Pause This Memorial Day to Thank Someone Who Died for Your Freedoms

Memorial Day

Sgt. Lawrence O’Brien (2nd from right, top row)

Memorial Day has become a lot of things, but as its very name implies, it’s not intended to be any of those things.

It’s a three-day weekend, the official start of summer in America, a chance to picnic with friends and family. Barbecue and cookout season is in full swing. What’s your favorite grill recipe?

It’s a day for parades, and perhaps a visit to the cemetery to remember our lost loved ones.

Yes, it’s all of those things, but Memorial Day was created for one very specific purpose: to remember those who gave their lives in service to their country, mostly through military service.

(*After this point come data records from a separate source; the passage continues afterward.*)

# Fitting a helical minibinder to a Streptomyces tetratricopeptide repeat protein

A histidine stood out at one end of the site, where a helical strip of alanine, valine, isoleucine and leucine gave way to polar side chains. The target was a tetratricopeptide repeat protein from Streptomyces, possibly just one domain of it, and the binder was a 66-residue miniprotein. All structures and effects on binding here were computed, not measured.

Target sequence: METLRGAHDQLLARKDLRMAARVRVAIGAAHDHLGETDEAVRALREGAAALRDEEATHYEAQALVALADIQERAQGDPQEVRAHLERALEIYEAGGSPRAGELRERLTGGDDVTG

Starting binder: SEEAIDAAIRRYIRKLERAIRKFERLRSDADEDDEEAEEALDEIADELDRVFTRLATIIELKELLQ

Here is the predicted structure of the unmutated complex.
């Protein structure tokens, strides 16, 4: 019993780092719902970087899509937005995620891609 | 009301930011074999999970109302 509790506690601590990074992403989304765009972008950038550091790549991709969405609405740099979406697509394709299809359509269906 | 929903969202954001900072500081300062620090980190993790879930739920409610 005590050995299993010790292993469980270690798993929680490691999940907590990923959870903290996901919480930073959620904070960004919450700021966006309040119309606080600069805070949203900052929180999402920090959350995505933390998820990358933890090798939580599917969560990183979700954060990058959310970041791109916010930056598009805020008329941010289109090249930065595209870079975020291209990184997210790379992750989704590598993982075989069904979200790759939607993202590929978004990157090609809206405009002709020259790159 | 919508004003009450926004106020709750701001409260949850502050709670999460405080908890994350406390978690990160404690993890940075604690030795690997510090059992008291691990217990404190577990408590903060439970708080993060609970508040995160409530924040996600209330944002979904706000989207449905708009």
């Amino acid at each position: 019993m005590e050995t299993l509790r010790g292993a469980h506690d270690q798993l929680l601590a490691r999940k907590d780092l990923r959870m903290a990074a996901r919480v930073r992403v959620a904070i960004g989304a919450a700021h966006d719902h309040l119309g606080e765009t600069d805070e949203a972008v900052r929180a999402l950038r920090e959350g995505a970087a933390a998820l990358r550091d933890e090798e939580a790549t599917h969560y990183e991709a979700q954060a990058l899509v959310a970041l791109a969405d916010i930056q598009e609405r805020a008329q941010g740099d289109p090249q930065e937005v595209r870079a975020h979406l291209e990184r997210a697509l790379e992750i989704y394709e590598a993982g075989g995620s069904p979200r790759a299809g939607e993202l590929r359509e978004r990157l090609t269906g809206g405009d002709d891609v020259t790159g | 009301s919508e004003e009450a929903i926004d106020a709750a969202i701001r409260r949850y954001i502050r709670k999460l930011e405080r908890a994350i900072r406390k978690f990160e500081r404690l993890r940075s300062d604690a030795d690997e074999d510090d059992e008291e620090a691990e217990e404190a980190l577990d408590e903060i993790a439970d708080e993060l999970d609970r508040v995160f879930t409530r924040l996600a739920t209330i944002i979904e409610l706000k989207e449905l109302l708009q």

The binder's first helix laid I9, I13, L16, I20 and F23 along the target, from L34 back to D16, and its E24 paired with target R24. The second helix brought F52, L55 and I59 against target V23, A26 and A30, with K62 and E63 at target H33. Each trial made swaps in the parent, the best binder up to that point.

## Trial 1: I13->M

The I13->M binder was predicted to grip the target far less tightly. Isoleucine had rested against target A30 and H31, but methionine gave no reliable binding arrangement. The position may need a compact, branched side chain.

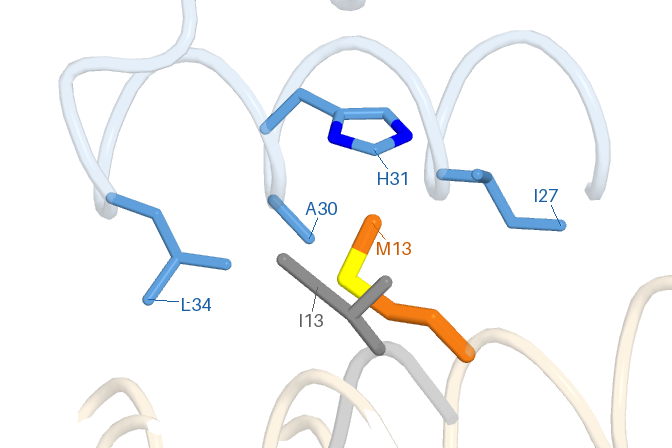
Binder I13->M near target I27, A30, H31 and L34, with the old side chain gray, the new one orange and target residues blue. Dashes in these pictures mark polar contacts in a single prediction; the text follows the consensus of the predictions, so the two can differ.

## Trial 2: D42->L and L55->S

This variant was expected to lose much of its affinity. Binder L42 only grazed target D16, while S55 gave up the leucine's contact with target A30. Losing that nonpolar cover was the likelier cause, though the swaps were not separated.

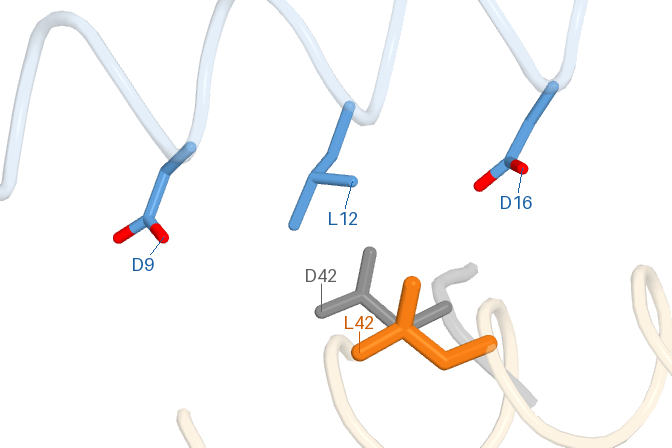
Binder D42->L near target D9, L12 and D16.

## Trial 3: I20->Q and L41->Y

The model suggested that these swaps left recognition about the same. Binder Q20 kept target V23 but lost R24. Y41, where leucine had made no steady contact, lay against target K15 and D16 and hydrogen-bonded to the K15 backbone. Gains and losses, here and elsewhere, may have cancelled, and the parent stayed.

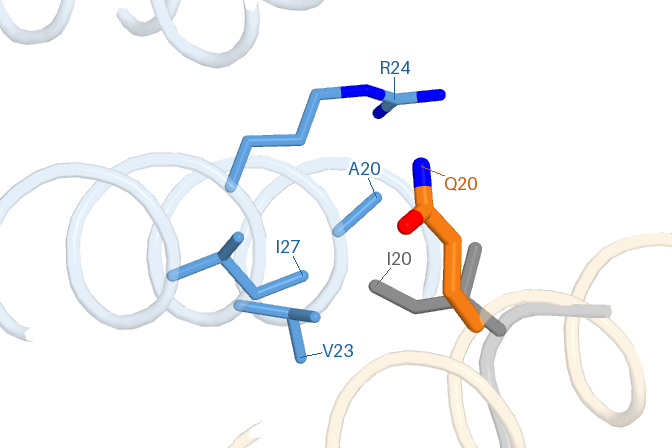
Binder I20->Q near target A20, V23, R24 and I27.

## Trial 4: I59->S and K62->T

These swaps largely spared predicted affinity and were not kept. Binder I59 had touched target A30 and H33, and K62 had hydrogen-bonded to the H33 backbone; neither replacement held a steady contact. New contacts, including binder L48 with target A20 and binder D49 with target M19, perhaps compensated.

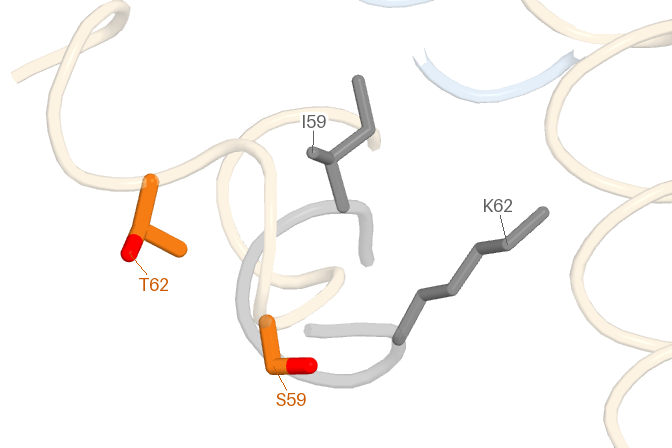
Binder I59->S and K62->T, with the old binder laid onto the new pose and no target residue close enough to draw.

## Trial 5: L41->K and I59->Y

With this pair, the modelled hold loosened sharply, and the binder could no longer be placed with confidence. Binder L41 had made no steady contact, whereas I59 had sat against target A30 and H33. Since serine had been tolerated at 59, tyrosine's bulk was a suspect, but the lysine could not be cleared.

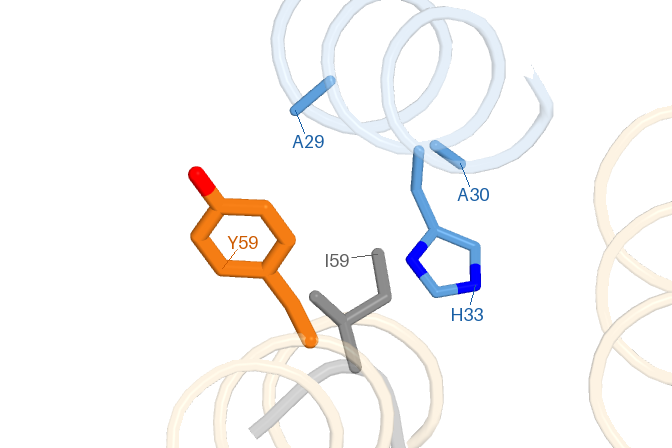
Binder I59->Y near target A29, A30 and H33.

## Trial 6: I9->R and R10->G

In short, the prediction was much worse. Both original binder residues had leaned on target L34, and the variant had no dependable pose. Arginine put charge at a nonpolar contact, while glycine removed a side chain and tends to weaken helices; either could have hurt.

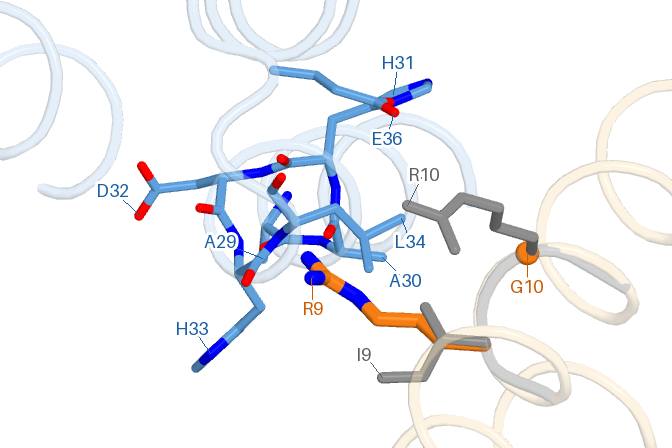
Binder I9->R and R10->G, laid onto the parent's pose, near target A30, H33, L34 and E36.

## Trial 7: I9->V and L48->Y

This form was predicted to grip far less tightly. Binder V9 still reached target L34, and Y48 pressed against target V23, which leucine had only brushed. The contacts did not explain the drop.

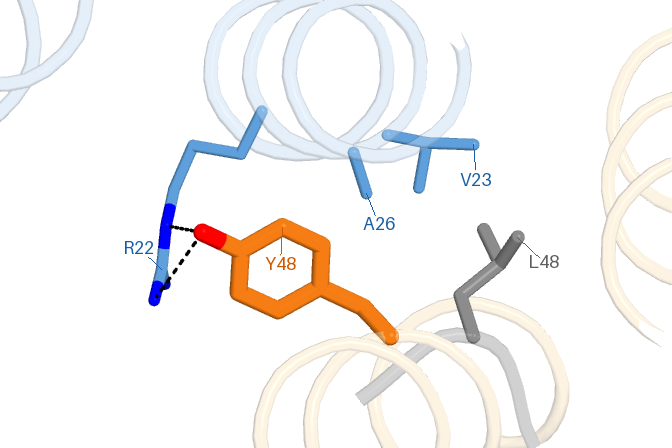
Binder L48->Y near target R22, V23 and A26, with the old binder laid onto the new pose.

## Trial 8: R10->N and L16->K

My father and his brothers served their country in a time of war. Thankfully, all but one survived the war and lived long lives.

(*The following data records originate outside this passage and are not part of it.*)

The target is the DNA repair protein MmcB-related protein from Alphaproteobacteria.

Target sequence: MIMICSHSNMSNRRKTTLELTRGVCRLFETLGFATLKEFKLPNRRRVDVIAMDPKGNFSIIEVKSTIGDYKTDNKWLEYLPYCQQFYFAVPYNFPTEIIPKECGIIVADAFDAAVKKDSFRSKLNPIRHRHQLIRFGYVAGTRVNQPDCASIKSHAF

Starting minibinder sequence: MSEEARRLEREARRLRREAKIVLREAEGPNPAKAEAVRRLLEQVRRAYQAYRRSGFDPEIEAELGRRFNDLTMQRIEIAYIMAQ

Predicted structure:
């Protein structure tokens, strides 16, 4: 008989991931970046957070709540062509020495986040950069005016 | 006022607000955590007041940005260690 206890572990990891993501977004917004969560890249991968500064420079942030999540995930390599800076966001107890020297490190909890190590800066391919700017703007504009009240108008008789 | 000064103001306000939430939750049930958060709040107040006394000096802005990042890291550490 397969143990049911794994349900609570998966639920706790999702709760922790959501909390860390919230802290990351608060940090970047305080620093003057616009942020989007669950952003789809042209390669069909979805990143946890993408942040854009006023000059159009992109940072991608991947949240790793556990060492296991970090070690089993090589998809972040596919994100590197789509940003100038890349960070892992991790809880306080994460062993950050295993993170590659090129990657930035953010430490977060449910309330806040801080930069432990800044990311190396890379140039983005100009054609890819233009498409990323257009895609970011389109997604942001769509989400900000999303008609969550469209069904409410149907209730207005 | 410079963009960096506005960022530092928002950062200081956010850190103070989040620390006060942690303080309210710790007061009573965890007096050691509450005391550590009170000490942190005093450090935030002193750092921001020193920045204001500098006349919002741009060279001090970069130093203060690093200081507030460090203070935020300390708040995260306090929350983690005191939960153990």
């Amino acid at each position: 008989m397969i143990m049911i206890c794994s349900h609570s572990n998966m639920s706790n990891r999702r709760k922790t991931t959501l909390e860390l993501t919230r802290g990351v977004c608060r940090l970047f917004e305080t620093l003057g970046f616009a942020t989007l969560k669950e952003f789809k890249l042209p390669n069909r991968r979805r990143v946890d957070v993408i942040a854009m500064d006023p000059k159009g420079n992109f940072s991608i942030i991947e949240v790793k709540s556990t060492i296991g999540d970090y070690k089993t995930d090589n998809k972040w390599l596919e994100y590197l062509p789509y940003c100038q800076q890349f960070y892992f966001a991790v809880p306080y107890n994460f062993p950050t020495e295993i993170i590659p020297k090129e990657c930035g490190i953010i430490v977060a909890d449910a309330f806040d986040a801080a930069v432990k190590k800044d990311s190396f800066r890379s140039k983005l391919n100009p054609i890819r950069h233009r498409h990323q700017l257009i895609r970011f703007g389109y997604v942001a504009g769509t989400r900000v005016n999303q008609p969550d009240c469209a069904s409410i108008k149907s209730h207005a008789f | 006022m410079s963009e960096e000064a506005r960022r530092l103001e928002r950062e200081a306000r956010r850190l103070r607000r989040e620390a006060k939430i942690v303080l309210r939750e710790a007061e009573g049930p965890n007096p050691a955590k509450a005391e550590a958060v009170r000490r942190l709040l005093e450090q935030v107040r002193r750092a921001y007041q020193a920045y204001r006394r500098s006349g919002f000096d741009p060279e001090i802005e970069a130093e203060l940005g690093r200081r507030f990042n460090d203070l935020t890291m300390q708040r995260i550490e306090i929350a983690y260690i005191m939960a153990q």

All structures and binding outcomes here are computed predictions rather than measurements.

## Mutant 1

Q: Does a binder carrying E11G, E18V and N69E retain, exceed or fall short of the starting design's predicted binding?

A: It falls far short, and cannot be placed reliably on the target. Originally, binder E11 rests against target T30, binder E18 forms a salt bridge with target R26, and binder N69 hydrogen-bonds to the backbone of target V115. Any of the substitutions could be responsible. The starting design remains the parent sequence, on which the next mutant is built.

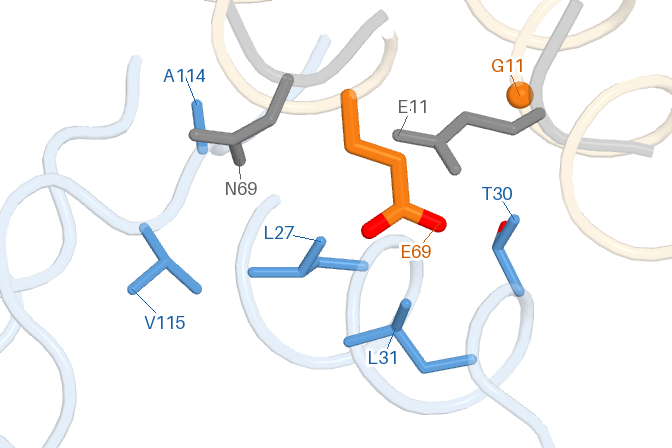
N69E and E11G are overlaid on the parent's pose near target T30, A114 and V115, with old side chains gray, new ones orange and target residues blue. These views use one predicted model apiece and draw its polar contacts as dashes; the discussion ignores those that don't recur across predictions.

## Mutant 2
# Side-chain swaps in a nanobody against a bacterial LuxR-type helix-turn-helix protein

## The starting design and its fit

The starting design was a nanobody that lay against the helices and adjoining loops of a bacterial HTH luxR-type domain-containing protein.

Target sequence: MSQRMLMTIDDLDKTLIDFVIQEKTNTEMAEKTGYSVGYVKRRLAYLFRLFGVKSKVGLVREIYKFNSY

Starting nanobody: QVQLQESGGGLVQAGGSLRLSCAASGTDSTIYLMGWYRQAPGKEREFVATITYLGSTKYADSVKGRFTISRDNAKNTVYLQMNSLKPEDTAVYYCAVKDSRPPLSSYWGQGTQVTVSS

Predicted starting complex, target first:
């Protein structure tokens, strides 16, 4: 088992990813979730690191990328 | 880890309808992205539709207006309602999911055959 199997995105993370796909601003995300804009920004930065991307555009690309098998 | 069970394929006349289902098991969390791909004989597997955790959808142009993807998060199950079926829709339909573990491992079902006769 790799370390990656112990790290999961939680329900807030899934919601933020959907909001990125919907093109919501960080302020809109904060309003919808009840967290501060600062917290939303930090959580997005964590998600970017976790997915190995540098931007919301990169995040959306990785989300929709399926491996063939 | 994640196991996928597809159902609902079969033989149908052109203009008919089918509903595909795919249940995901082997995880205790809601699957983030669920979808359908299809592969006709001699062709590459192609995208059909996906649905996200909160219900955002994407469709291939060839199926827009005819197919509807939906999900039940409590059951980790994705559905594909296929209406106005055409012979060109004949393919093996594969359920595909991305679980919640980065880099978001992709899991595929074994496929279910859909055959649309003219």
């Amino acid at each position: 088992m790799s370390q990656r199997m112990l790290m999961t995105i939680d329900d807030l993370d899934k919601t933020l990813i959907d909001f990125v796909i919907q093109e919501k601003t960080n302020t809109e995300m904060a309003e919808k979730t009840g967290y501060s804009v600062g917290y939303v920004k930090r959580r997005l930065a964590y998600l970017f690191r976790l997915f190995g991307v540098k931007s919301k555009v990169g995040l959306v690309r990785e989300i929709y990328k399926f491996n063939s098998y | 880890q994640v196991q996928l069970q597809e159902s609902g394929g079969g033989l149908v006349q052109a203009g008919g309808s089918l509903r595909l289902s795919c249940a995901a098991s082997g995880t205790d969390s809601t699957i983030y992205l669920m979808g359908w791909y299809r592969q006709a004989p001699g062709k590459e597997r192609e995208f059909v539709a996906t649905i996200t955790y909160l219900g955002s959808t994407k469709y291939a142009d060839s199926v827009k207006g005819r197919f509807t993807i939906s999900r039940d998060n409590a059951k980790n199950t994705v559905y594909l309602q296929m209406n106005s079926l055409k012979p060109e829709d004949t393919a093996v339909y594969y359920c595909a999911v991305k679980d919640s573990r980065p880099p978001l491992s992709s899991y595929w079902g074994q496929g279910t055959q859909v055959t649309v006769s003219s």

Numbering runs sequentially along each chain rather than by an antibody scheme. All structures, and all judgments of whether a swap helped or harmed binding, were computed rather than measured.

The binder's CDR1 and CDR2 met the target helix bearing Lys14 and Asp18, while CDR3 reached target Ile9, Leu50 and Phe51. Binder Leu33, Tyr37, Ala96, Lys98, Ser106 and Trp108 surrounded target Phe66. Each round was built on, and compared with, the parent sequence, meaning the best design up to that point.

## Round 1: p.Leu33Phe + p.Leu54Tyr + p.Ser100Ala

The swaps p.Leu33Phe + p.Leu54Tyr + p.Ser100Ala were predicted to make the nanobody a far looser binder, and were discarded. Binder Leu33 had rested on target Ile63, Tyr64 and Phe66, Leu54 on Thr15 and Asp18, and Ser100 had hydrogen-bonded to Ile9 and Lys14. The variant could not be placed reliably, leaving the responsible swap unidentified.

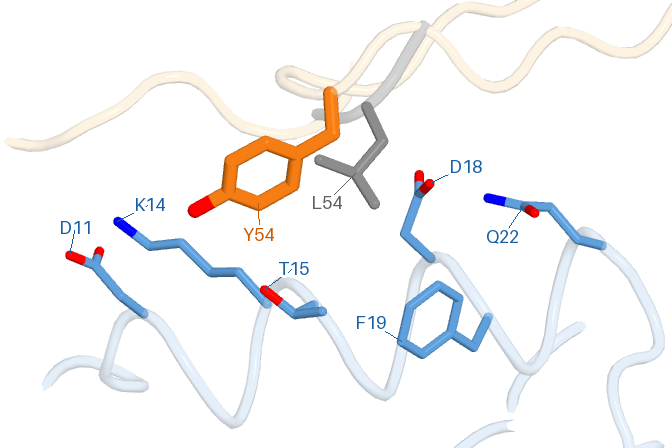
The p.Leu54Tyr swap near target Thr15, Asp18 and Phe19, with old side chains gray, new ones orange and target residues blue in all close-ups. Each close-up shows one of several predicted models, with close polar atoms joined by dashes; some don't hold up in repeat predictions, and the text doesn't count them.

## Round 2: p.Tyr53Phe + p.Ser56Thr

We mark my father’s grave each year with the American flag, propped into a stake that bears the World War Two emblem. But if Memorial Day is to be true to its original intent, there is another grave across town I think about on this day. It’s the grave of my father’s brother which represents the sacrifice of the last full measure of devotion to our nation of the kind Memorial Day represents.

According to his military records, Lawrence O’Brien flew as a tail gunner in a B-24 aircraft on missions over Europe during World War Two. He earned several medals, including the Distinguished Flying Cross.

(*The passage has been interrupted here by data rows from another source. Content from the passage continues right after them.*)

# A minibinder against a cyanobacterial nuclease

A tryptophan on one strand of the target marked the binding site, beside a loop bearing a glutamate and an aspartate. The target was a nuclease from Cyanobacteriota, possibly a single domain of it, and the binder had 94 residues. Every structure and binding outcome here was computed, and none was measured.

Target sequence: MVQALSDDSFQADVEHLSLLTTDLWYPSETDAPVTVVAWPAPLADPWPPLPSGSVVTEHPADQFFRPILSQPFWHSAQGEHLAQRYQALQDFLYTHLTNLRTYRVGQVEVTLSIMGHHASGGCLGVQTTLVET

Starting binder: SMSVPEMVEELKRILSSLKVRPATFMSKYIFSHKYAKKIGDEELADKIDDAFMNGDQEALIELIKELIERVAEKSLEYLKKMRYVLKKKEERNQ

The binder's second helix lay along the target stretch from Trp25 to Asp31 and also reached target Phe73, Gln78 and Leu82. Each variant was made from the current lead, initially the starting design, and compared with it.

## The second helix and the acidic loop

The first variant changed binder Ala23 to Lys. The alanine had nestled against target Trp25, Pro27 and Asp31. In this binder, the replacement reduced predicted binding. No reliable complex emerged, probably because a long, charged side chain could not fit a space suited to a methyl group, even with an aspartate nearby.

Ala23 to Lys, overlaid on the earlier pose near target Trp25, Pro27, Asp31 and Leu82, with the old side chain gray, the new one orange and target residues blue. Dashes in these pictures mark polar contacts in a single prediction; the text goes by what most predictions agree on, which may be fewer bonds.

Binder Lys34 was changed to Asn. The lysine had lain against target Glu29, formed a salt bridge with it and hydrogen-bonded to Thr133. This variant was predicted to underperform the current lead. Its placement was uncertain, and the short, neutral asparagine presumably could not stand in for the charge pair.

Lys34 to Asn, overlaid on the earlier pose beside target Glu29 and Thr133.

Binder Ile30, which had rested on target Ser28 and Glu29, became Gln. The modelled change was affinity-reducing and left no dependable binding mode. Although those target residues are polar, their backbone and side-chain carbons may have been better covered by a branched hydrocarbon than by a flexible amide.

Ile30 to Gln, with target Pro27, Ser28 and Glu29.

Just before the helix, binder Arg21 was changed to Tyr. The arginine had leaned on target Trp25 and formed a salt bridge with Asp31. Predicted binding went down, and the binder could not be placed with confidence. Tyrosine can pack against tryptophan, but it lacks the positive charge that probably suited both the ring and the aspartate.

The Japanese attacked Pearl Harbor on December 7, 1941. My uncle officially enlisted in the U.S. Army the next day. No hesitation. He started his military career as a Private. He finished a Staff Sergeant.

He was 25 years old as the war neared its end. My uncle died on the ground somewhere in Germany for reasons the Army never quite explained. All we know is he died in uniform and was buried with full military honors.

My father would share stories of his older brother. He was a kind and caring person who had spent the years before the war working as a laborer in a steel mill in Pittsburgh. He was dependable and even before the war exhibited a sense of duty to his family, always looking after his younger brothers. He was a friend and a confidant to my dad. He was loved.

It would be disingenuous for me to wax emotionally for an uncle I never had the chance to meet. He was gone long before I was born. But I am here, and he is there. And this is Memorial Day.

My uncle is my connection to this day where we pay respect to those who not only were willing, but who actually did sacrifice their lives for something bigger than themselves, our country and our freedoms.

For that I do feel a tremendous amount of grateful emotion. The very least I can do – we can do – on Memorial Day is to remember someone who at some point decided to lay down his or her life for people they would never meet – us. We owe it to them to remember them, to thank them, and to take very seriously the freedoms they died for, and to be the people deserving of their ultimate sacrifice.